What needs to be done – Some lines below hold "helix". Pick them out and copy them.

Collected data
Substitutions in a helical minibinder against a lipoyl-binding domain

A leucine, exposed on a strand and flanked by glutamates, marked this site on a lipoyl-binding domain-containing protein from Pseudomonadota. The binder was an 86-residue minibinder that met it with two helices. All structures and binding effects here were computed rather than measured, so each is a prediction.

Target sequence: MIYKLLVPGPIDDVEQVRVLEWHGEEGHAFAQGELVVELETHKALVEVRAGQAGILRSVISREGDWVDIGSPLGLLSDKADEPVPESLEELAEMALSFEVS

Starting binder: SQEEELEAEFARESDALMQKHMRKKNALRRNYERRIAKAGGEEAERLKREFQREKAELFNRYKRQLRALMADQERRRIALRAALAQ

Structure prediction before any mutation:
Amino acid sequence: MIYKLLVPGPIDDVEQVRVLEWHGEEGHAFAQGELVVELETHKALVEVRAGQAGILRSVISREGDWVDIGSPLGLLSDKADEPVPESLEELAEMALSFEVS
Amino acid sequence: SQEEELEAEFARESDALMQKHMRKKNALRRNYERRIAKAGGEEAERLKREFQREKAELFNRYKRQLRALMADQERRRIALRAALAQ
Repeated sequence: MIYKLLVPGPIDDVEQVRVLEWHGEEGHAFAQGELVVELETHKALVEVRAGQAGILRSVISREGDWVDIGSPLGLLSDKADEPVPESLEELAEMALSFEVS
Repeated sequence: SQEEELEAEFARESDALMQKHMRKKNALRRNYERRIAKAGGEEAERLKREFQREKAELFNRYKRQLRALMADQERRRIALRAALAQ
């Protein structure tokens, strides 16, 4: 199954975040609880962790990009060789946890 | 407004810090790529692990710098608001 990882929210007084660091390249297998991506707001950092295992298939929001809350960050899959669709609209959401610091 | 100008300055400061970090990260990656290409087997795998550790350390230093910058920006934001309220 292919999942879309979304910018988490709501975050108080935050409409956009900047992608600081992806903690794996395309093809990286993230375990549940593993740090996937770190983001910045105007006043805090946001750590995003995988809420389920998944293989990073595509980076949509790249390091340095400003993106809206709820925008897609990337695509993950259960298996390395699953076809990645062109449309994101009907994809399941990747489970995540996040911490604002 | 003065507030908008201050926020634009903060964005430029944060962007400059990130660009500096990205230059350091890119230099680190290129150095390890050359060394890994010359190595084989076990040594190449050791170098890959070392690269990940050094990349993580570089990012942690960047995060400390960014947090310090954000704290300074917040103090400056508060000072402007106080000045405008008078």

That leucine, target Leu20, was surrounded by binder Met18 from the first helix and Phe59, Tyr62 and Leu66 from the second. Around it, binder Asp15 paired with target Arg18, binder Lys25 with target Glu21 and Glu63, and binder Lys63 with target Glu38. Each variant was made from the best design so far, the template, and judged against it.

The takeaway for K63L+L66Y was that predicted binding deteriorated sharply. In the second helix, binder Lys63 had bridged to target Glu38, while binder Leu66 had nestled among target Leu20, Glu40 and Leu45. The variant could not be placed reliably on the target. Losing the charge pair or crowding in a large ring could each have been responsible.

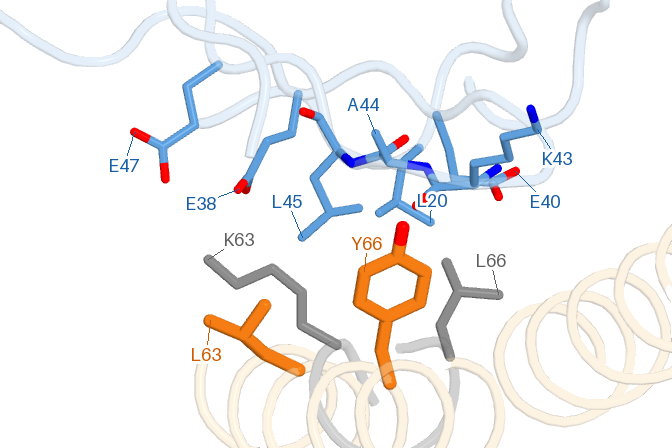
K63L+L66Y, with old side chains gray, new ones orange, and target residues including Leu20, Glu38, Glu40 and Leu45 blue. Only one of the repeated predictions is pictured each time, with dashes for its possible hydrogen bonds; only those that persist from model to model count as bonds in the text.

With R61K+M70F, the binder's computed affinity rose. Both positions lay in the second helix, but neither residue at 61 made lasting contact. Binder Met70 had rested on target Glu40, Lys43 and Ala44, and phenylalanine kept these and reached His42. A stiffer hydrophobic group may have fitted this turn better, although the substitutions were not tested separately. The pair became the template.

Result for this exercise –
That leucine, target Leu20, was surrounded by binder Met18 from the first helix and Phe59, Tyr62 and Leu66 from the second. Around it, binder Asp15 paired with target Arg18, binder Lys25 with target Glu21 and Glu63, and binder Lys63 with target Glu38. Each variant was made from the best design so far, the template, and judged against it.
The takeaway for K63L+L66Y was that predicted binding deteriorated sharply. In the second helix, binder Lys63 had bridged to target Glu38, while binder Leu66 had nestled among target Leu20, Glu40 and Leu45. The variant could not be placed reliably on the target. Losing the charge pair or crowding in a large ring could each have been responsible.
With R61K+M70F, the binder's computed affinity rose. Both positions lay in the second helix, but neither residue at 61 made lasting contact. Binder Met70 had rested on target Glu40, Lys43 and Ala44, and phenylalanine kept these and reached His42. A stiffer hydrophobic group may have fitted this turn better, although the substitutions were not tested separately. The pair became the template.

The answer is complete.